INTO THE TRADING WEEK, (ITTW) 23.03.15
Last week’s, ITTW really should’ve been called, ‘ITFW’, ‘INTO THE FED WEEK‘.
YT said,” The scrap of ‘Patient’ to the FOMC word heap is seemingly inevitable, so there is more in the statement that will be used to deduce what it all means. In all, please erase the word, so markets can get on with it!…. On with it might be the U.S Equities outcome after trailing Global markets big time in Q1. Despite the lag you see in the daily media between U.S and the soaring Global equites, its been a fabulous Q1 in YPT’s niche and beyond as noted last week,“This lacklustre S&P performance in 2015 is really not a concern here, our DAX Europe trade is +20% but most importantly, YPT had a great Q1 with our SMID growth niche stock picks giving us a plethora of large % gainers”.
Last week with a little help from our friends at the FED, we put an exclamation mark on the Q as nearly 50% or ~30, YPT Shadowlist (PREMIUM + PUBLIC ) stocks ran > +4% on the week. Most of these were noted daily on our ‘INTO THE TRADING’ morning call to start and finish the week.
Biotech, NASDAQ: ONCE +20% ATH, NYSE: NVRO NASDAQ: MANH NYSE: PAYC NYSE: UA NASDAQ: AVGO NASDAQ: FTNT NYSE: HUBS NYSE: TYL NYSE: LXFT all between +5-15% on the week.

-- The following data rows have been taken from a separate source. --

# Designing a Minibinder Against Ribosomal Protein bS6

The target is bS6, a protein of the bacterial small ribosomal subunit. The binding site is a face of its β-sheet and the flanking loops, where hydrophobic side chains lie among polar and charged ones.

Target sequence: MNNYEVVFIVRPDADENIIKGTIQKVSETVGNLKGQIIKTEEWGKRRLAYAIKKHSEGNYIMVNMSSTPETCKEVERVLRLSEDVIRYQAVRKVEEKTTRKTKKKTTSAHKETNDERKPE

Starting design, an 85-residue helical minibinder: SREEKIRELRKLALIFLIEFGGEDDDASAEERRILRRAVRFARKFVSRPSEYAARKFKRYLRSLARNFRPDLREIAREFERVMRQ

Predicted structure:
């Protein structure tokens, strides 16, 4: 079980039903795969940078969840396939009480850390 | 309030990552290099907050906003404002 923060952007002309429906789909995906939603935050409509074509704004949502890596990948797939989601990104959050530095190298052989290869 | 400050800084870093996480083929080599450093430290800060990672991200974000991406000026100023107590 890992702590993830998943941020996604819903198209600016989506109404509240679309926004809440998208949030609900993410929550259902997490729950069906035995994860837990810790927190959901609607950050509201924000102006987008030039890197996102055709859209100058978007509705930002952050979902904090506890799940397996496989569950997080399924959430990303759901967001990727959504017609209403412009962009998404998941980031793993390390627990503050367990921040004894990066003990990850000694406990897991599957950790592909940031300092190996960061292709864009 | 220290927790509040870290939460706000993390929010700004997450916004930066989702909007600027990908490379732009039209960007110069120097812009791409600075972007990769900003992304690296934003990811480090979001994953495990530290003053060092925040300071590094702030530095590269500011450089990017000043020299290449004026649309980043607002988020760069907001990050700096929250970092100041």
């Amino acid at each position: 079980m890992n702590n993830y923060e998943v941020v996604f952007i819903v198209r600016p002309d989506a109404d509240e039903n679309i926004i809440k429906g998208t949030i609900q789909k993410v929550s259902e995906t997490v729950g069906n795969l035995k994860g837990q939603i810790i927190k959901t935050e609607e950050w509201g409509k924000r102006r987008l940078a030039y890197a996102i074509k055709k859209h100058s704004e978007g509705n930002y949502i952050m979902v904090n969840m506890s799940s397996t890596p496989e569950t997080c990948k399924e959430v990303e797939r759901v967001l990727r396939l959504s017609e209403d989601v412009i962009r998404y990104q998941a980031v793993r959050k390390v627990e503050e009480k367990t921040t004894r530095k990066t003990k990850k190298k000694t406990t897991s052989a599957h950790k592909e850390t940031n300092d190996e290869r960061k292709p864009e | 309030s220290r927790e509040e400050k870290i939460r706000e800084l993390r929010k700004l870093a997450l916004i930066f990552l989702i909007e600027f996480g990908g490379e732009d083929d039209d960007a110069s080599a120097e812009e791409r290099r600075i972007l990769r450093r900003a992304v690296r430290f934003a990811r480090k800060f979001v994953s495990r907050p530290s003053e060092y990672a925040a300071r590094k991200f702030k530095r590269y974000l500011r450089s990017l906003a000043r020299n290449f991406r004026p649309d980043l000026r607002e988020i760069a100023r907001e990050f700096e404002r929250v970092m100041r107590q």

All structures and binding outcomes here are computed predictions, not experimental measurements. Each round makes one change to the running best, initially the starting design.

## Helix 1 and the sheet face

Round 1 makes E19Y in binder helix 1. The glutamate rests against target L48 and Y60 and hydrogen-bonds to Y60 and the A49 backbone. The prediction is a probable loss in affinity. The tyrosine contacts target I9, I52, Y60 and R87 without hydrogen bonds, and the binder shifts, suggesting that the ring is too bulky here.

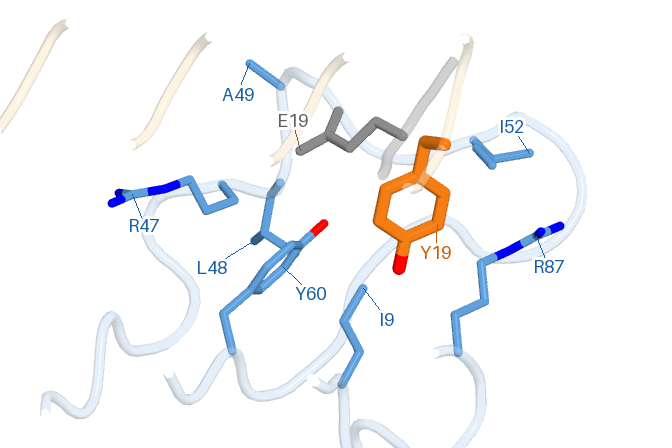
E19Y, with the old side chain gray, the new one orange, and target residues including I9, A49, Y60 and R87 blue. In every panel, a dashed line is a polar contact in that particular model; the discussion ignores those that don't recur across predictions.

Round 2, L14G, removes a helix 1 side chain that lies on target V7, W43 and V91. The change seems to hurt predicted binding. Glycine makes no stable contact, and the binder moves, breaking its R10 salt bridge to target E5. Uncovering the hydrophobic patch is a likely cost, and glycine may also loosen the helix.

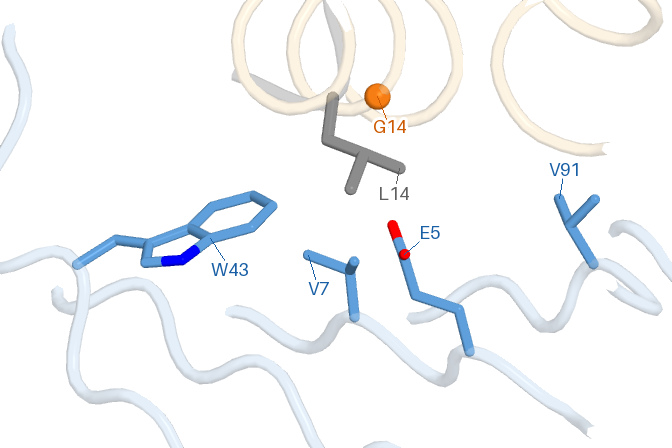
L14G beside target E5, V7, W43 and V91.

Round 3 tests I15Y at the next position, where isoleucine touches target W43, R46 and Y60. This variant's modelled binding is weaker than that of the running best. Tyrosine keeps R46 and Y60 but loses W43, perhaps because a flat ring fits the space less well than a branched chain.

All in, sometimes you may get what you want and more, just by saying the magic word,”PLEASE”. Sometimes you even get more than you bargained for as was the case with FED this past week. You only have to look at the performance of the roaring USD and the instant sell reaction post FED, yes then the rise back on Thursday, but once again the fall on Friday after more investor deliberation. This is indicating the initial sell reaction may be the right one!. What’s all the commotion?. Well..the biggest headwind facing U.S equities was the strength of the USD on earnings. It was already beginning to rear its ugly head and the FED simply acknowledged this potential momentum loss by revising down the dots. Instead of 3 cuts, 2 cuts for ’15 and more dramatic changes for ’16/’17. Yes, let’s not forget to say thank you as well for removing patient to be equally polite. Do note, hot data can shift this back to June, instead of the new September lean as FED is now truly on a DATA fix.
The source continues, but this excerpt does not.